**Your task:** Starting at the top of the entries below, set down each line exactly as written, and stop after the line containing "Researcher: What happens".

[Stored data]

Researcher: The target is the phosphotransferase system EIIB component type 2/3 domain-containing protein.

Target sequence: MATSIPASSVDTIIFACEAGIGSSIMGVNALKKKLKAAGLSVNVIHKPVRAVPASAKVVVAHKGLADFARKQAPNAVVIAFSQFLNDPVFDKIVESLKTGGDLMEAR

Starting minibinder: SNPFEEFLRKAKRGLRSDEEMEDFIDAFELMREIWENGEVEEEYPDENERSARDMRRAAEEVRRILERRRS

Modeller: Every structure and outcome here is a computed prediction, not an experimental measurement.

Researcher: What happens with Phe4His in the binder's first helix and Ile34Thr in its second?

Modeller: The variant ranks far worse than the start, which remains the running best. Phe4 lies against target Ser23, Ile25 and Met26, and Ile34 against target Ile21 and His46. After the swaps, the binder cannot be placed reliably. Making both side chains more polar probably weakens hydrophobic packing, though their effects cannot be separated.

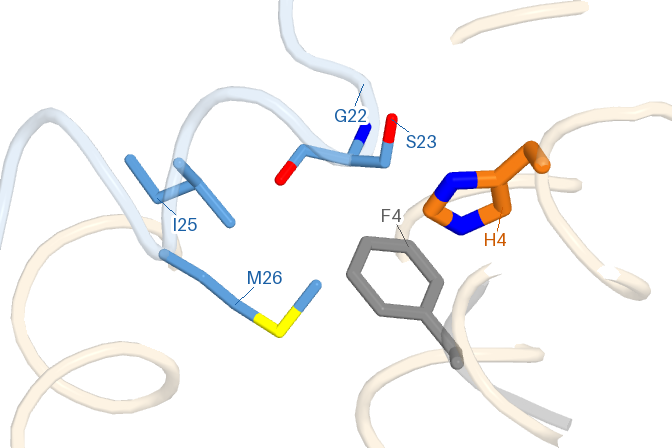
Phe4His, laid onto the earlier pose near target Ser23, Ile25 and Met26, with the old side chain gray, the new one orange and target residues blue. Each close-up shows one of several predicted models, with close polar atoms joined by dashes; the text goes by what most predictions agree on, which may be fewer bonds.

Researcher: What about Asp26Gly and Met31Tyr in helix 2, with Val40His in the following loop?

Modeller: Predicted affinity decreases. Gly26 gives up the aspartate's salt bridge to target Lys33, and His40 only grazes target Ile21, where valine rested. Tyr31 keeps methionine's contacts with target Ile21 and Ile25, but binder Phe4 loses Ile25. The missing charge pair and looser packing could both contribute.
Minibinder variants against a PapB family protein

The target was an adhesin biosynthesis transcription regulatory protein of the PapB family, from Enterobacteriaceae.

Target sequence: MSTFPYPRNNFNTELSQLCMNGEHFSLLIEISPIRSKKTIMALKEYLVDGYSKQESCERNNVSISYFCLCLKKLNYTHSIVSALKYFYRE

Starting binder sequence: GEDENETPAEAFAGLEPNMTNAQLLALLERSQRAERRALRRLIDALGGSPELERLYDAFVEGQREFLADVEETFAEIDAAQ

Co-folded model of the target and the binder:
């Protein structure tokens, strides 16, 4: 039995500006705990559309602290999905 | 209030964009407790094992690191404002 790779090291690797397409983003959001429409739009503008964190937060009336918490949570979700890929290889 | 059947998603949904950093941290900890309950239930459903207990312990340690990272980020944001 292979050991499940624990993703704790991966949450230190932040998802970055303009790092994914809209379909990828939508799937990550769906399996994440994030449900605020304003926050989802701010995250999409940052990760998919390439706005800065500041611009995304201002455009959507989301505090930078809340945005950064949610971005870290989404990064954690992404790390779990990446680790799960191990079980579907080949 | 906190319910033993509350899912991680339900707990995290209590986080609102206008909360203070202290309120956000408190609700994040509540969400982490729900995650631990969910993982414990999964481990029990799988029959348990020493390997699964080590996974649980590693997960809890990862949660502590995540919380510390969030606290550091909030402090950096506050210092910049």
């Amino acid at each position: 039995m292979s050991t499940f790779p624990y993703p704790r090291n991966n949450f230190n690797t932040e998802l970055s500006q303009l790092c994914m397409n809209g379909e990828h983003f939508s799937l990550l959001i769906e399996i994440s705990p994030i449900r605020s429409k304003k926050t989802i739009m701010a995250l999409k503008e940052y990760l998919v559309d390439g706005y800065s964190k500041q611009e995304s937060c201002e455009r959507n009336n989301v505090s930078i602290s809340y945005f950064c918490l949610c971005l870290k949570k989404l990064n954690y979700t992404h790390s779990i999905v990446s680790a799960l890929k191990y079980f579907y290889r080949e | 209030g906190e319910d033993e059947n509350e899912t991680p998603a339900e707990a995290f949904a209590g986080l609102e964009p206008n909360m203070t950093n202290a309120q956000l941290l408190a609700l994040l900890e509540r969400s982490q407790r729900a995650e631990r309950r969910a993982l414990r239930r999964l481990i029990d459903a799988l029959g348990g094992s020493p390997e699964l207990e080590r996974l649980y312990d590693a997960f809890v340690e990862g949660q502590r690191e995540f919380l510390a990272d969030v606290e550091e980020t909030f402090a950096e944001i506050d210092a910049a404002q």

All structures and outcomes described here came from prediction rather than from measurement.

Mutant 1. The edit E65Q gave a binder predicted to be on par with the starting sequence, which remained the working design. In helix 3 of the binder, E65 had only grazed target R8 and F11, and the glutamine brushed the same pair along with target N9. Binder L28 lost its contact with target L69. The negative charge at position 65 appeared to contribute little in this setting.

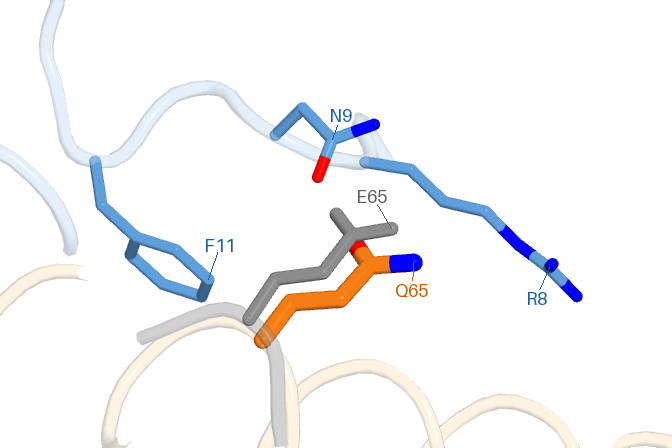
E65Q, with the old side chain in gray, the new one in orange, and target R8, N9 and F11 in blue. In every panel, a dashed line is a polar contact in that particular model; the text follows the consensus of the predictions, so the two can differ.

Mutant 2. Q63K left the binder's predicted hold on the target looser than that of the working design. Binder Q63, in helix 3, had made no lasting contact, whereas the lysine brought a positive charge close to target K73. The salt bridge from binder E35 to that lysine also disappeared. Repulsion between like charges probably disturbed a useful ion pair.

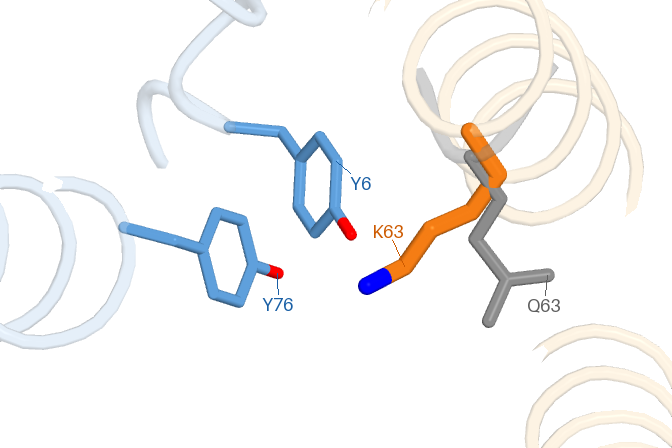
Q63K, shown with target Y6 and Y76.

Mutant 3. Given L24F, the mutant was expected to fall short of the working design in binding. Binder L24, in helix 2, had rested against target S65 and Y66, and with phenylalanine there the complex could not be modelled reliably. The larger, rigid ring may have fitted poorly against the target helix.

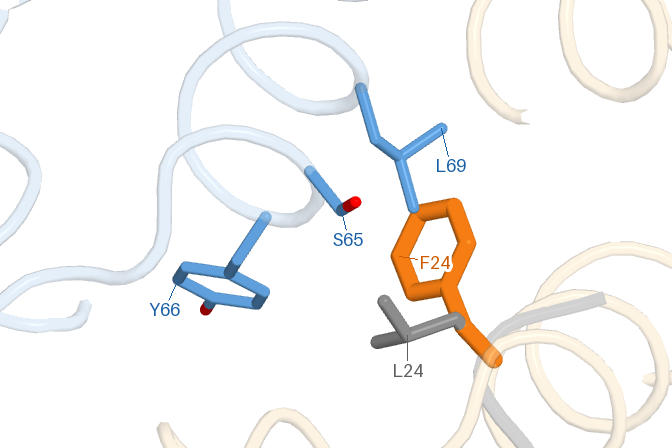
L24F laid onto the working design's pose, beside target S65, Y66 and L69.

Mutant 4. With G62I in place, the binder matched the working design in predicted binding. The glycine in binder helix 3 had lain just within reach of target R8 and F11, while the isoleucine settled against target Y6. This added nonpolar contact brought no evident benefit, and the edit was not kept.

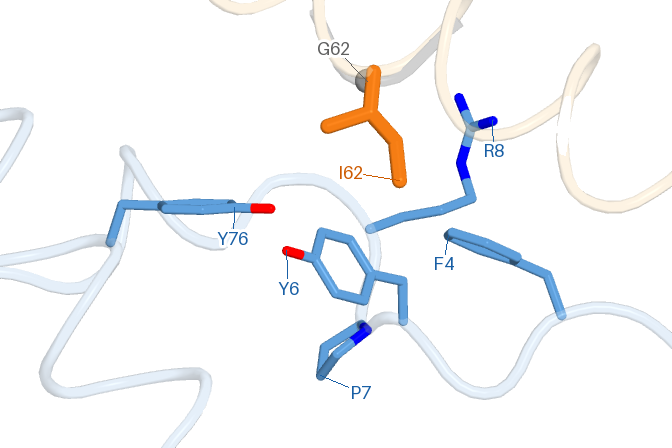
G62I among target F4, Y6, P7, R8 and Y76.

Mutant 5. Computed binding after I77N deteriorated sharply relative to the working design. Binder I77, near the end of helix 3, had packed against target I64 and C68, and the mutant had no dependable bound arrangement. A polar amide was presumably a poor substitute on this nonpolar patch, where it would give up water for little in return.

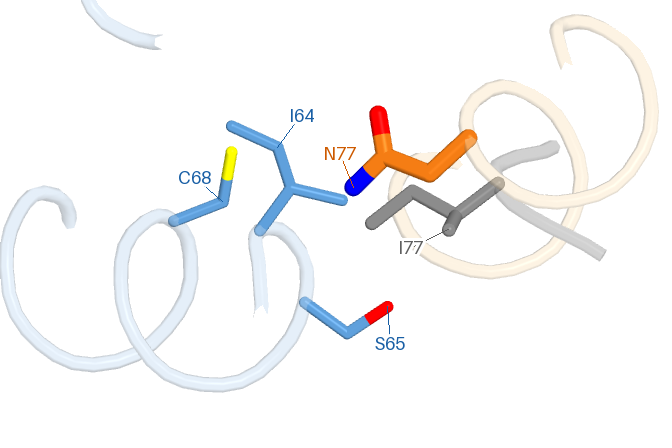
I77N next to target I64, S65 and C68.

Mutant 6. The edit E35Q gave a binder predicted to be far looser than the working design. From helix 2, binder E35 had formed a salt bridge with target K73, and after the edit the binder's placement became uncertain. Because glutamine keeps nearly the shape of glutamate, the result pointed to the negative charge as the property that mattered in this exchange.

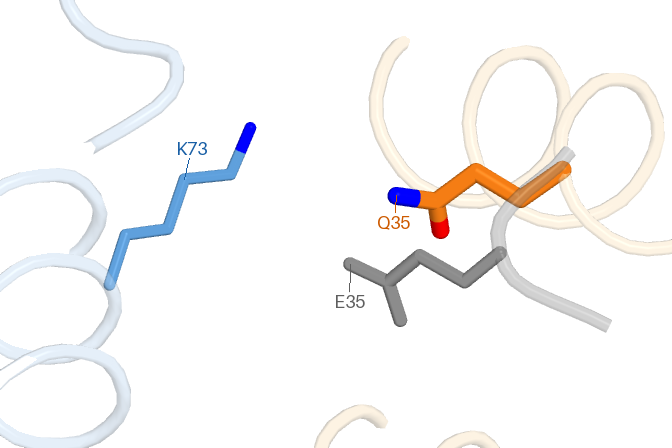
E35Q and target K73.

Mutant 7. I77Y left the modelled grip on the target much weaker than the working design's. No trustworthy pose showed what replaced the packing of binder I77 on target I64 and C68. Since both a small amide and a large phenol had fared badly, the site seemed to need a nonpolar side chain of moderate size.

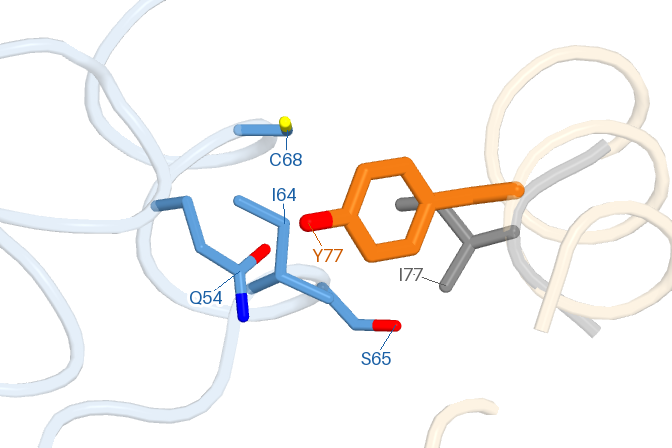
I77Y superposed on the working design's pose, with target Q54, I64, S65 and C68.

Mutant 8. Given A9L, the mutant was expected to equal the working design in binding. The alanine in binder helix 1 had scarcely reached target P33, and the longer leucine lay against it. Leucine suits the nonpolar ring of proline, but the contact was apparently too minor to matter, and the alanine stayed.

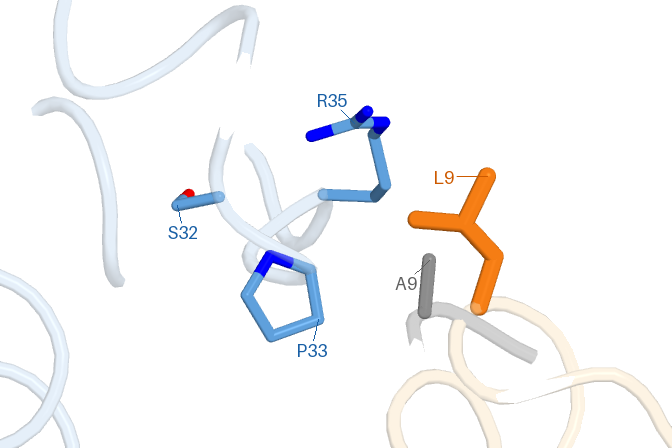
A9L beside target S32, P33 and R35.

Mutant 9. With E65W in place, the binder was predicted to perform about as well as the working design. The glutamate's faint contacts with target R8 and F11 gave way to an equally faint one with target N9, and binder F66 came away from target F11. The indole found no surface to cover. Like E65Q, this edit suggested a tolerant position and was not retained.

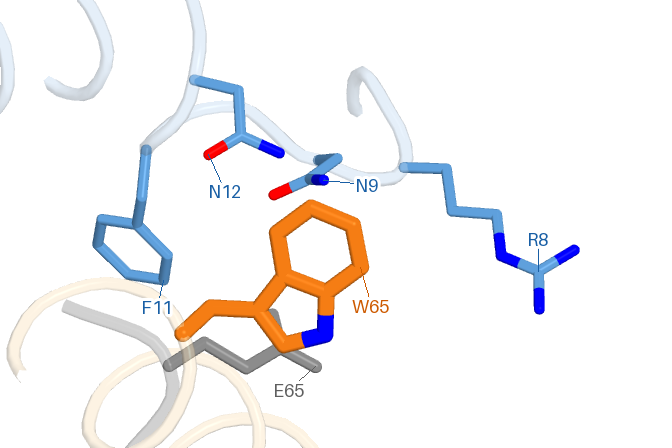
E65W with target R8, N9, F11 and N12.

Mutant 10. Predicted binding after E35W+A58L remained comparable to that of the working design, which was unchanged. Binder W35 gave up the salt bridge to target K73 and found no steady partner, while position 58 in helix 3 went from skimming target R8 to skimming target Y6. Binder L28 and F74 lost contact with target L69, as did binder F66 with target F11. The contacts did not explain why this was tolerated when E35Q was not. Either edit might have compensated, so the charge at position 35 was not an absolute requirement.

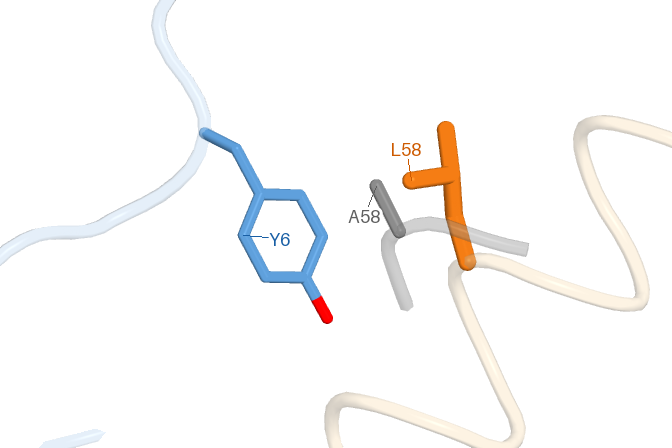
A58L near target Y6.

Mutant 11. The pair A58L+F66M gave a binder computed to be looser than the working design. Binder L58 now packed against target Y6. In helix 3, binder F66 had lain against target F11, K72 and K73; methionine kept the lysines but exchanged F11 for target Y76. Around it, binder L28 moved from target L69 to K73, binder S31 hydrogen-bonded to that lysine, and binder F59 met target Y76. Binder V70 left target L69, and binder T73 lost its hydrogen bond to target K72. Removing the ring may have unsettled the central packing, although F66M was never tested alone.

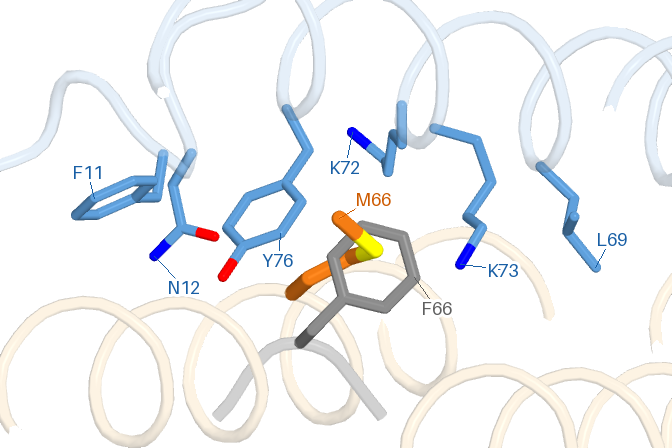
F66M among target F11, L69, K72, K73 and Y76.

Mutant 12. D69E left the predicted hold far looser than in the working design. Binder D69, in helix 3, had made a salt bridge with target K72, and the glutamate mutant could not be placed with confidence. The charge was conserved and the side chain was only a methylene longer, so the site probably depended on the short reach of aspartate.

**Expected output:**
Researcher: The target is the phosphotransferase system EIIB component type 2/3 domain-containing protein.

Target sequence: MATSIPASSVDTIIFACEAGIGSSIMGVNALKKKLKAAGLSVNVIHKPVRAVPASAKVVVAHKGLADFARKQAPNAVVIAFSQFLNDPVFDKIVESLKTGGDLMEAR

Starting minibinder: SNPFEEFLRKAKRGLRSDEEMEDFIDAFELMREIWENGEVEEEYPDENERSARDMRRAAEEVRRILERRRS

Modeller: Every structure and outcome here is a computed prediction, not an experimental measurement.

Researcher: What happens with Phe4His in the binder's first helix and Ile34Thr in its second?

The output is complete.